### Provided data
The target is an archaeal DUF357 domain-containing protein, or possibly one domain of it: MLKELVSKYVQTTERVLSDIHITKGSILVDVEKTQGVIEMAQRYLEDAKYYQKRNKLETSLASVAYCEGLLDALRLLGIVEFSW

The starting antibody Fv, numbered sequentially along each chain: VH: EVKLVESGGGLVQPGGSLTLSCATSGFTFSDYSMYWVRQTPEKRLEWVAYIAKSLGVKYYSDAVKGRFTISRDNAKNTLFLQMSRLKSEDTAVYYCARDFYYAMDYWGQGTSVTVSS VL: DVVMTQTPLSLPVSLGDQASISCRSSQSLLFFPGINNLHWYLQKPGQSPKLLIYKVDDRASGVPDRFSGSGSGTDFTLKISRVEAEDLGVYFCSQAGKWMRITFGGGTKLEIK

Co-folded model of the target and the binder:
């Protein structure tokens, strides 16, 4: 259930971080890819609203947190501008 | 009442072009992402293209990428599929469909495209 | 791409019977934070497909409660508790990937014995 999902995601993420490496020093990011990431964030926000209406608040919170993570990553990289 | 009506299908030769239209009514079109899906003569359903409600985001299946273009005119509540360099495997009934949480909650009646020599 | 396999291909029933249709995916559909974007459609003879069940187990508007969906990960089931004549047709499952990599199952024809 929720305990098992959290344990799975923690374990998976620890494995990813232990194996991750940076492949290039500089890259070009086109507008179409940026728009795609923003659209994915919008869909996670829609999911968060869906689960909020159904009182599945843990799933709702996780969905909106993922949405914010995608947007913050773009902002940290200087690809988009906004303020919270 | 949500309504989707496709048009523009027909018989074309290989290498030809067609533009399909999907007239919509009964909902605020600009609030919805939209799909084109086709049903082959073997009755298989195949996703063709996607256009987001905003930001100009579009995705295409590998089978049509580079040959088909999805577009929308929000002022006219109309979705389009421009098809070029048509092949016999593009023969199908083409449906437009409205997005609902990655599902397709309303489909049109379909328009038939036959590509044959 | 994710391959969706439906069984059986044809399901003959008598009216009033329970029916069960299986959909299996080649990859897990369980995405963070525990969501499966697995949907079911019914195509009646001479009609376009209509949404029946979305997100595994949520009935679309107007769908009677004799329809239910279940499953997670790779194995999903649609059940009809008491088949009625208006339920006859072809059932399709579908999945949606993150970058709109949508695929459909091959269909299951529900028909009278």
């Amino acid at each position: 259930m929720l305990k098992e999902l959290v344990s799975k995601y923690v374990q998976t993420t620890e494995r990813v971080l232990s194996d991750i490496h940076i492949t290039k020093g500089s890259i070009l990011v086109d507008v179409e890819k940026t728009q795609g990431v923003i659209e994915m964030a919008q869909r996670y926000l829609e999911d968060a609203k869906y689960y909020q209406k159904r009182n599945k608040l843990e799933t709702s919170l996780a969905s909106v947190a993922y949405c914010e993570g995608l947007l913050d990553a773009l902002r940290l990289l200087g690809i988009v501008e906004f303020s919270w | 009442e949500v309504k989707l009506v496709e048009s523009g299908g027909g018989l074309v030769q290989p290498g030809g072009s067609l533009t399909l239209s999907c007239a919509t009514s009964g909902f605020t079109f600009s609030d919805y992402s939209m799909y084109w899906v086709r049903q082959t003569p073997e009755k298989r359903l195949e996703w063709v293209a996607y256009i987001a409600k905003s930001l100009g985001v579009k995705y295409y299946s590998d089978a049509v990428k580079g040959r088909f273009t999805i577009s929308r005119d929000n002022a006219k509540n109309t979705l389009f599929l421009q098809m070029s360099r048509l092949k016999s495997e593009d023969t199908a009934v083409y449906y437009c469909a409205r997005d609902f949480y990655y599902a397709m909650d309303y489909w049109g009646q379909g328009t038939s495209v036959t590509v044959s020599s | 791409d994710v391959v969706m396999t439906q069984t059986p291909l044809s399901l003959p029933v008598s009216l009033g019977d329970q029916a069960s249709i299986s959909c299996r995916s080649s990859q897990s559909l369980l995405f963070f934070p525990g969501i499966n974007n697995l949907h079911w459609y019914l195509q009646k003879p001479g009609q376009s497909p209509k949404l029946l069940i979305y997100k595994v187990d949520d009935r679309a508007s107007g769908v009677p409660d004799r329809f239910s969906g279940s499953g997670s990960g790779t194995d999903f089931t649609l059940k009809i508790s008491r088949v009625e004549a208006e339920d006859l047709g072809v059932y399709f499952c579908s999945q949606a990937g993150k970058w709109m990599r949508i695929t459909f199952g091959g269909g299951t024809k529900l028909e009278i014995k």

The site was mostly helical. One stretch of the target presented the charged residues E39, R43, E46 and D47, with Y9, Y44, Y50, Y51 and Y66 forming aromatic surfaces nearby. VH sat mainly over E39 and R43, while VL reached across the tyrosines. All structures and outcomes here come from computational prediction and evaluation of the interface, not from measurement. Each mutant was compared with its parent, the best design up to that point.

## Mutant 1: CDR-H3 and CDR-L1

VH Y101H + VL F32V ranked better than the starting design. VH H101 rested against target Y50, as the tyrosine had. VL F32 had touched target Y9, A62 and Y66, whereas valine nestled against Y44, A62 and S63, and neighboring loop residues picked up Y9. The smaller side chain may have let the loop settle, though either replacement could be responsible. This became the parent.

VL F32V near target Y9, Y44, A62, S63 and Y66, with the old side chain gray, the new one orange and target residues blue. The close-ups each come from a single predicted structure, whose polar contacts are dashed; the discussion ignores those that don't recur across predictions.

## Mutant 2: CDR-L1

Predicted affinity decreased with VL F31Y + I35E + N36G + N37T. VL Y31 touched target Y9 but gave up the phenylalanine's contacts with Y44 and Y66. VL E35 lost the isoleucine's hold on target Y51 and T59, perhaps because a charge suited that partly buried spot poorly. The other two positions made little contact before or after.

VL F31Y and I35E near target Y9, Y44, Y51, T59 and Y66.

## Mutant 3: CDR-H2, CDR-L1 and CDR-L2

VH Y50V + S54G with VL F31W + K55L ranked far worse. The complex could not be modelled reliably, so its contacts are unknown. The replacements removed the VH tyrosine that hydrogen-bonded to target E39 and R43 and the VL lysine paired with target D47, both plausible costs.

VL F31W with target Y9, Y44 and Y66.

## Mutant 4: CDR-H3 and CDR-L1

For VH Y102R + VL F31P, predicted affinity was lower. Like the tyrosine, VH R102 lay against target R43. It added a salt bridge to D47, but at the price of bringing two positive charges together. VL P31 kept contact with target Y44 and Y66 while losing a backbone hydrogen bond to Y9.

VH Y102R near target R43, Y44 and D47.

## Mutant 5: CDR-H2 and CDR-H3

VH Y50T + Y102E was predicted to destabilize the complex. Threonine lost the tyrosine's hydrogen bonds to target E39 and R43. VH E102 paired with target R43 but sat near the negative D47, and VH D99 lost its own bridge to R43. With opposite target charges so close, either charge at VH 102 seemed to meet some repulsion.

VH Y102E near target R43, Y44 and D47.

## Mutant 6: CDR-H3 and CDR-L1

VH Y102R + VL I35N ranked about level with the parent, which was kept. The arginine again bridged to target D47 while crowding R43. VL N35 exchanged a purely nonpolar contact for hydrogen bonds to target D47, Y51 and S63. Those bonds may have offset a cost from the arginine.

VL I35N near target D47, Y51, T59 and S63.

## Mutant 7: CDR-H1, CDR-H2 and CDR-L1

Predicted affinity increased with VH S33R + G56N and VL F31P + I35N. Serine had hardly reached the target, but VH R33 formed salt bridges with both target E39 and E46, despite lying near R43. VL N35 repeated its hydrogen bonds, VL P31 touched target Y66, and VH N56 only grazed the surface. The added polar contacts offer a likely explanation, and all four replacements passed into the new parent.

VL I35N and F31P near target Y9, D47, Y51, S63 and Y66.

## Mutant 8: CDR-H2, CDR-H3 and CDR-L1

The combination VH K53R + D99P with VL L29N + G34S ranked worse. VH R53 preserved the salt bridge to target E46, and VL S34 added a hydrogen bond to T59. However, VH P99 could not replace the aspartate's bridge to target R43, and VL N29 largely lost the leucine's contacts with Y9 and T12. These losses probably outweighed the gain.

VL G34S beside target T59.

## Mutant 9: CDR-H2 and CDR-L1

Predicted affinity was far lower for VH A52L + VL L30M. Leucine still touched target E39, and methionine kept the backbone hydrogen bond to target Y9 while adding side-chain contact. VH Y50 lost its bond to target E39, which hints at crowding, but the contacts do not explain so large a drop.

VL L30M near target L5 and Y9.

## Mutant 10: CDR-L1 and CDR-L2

### Exercise
Report every line of the records that contains the word "could".

### Answer to the problem
VH Y101H + VL F32V ranked better than the starting design. VH H101 rested against target Y50, as the tyrosine had. VL F32 had touched target Y9, A62 and Y66, whereas valine nestled against Y44, A62 and S63, and neighboring loop residues picked up Y9. The smaller side chain may have let the loop settle, though either replacement could be responsible. This became the parent.
VH Y50V + S54G with VL F31W + K55L ranked far worse. The complex could not be modelled reliably, so its contacts are unknown. The replacements removed the VH tyrosine that hydrogen-bonded to target E39 and R43 and the VL lysine paired with target D47, both plausible costs.
The combination VH K53R + D99P with VL L29N + G34S ranked worse. VH R53 preserved the salt bridge to target E46, and VL S34 added a hydrogen bond to T59. However, VH P99 could not replace the aspartate's bridge to target R43, and VL N29 largely lost the leucine's contacts with Y9 and T12. These losses probably outweighed the gain.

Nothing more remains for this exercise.